How many lines in the records below contain the word "substitutions"? Reply with that number only.
---------- INFORMATION SUPPLIED ----------
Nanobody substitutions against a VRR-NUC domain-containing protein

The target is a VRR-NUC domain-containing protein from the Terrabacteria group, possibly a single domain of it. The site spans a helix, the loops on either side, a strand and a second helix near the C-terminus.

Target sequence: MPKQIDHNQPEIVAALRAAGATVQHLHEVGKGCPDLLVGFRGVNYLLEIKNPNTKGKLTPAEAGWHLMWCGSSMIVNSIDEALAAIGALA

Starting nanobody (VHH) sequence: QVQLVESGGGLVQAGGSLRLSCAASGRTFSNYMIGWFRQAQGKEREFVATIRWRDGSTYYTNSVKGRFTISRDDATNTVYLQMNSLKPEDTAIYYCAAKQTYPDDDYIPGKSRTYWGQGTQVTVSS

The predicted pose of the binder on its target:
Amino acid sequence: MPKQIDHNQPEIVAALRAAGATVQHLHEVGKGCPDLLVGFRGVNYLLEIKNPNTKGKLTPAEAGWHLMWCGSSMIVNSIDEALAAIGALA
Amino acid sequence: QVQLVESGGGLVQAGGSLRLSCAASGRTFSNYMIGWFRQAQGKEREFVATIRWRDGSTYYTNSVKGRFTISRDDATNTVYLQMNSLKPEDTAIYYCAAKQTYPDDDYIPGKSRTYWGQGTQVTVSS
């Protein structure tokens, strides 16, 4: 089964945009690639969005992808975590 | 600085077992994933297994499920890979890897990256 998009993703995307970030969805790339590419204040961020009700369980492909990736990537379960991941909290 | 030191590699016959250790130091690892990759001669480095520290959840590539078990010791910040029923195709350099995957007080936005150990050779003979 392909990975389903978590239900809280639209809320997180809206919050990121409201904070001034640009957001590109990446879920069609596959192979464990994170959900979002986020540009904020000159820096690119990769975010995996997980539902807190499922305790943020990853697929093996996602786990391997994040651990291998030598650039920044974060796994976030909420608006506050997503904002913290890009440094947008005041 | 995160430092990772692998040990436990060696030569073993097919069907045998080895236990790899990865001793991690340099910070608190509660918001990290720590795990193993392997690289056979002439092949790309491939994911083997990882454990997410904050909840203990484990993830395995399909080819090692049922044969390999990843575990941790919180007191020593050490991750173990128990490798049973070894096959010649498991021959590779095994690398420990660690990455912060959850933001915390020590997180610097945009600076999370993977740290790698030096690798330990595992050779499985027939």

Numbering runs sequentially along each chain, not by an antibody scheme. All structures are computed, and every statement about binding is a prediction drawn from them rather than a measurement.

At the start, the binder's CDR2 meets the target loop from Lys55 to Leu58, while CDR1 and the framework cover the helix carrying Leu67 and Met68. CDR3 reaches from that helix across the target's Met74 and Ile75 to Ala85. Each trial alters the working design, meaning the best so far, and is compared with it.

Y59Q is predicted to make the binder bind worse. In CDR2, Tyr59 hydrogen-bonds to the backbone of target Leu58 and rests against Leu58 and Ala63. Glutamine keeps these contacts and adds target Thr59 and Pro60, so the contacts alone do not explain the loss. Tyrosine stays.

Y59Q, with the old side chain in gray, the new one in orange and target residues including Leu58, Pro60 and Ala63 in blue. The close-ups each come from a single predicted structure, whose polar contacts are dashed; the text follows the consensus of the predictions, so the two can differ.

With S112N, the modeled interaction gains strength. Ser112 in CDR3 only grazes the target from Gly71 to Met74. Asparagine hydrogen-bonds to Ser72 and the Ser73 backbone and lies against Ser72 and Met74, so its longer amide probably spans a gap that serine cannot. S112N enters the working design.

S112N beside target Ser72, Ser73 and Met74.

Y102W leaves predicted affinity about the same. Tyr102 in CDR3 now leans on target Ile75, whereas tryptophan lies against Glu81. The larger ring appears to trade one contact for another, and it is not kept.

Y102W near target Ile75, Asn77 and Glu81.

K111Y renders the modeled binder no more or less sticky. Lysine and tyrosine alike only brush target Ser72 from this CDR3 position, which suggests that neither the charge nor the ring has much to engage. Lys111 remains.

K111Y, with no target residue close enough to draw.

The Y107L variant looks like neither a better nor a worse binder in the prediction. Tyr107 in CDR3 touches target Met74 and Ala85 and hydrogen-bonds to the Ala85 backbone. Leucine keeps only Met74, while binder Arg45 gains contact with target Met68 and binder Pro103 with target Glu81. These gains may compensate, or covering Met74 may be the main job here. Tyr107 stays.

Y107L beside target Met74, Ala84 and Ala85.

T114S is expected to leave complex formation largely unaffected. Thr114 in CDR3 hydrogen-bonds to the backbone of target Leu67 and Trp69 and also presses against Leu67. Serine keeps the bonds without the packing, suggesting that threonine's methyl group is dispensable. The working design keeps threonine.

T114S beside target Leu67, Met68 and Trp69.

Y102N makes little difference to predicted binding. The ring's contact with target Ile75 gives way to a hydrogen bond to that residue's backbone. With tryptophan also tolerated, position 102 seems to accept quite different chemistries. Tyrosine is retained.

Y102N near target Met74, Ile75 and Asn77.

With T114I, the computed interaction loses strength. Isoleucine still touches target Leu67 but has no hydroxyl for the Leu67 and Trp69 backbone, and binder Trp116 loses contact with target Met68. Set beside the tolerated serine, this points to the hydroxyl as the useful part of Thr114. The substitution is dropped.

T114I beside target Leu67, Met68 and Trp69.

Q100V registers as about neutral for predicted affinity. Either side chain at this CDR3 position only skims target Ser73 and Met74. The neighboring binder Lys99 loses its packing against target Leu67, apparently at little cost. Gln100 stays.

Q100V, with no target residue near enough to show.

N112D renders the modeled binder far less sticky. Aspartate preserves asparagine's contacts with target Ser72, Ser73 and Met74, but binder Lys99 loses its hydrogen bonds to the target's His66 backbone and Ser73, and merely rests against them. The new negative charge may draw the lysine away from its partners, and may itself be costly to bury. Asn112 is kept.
----------
---------- INFORMATION SUPPLIED ----------
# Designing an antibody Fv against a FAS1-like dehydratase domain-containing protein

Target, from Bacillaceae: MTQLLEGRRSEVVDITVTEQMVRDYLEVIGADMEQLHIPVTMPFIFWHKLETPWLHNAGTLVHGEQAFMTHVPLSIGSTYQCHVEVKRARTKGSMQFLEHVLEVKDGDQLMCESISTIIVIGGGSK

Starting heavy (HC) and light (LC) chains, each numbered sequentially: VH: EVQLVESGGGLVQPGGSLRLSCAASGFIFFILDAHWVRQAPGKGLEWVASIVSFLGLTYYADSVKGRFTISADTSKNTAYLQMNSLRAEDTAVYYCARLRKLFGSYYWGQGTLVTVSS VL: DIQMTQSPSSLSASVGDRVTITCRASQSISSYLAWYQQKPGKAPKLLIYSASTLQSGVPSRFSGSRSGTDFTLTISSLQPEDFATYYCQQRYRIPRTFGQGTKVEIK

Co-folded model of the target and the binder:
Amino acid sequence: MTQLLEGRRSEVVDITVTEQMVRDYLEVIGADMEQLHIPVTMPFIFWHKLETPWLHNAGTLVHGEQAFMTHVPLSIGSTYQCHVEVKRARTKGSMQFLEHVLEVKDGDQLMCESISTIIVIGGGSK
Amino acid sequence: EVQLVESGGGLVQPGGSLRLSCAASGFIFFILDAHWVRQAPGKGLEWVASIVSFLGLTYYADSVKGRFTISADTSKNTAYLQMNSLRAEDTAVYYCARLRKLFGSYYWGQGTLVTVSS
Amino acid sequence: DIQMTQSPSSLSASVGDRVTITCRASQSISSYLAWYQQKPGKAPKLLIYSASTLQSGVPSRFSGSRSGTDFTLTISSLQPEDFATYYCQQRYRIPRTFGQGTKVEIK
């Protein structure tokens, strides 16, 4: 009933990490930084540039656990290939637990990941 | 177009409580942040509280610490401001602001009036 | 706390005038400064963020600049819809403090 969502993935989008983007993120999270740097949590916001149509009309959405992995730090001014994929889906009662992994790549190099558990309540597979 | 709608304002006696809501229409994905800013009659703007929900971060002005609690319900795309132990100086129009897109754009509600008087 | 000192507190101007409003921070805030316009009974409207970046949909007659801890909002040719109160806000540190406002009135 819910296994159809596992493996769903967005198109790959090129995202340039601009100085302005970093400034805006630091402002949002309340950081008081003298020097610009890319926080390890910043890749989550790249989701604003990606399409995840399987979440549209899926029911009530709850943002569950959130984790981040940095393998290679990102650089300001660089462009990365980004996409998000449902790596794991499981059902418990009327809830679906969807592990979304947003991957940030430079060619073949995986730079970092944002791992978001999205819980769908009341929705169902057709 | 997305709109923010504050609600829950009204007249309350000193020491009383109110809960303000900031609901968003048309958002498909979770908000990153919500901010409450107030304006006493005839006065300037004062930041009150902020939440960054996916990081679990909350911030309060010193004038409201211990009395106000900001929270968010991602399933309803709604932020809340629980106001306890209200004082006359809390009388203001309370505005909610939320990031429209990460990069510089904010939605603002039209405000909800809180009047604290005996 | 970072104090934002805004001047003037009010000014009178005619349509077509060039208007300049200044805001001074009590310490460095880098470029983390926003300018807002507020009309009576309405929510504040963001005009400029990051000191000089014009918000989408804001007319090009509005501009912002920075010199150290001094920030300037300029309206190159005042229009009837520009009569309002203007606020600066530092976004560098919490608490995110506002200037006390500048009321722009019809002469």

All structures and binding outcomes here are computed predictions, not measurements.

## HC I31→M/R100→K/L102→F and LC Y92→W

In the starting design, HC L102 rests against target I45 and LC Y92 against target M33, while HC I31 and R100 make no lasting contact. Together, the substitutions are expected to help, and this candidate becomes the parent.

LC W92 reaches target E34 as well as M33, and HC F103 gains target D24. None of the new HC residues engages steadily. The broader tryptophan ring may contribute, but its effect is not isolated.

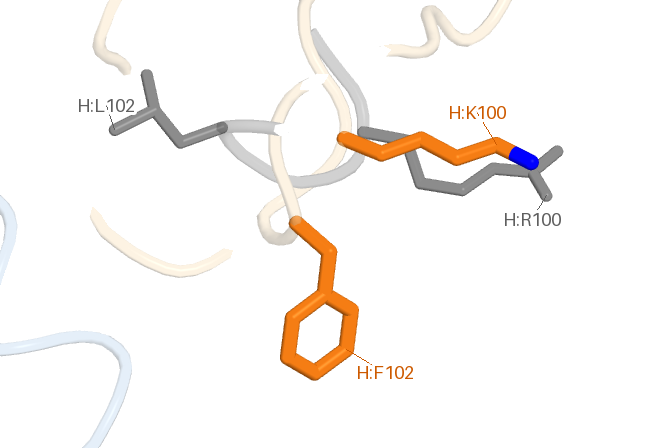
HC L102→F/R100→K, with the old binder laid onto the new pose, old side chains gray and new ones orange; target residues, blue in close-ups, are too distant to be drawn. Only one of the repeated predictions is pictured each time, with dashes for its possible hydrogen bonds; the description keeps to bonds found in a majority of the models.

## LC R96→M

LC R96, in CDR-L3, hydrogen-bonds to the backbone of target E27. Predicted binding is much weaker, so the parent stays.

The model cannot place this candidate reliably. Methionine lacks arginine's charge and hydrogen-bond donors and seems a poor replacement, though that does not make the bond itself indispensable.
----------
■ WRITTEN SOLUTION
2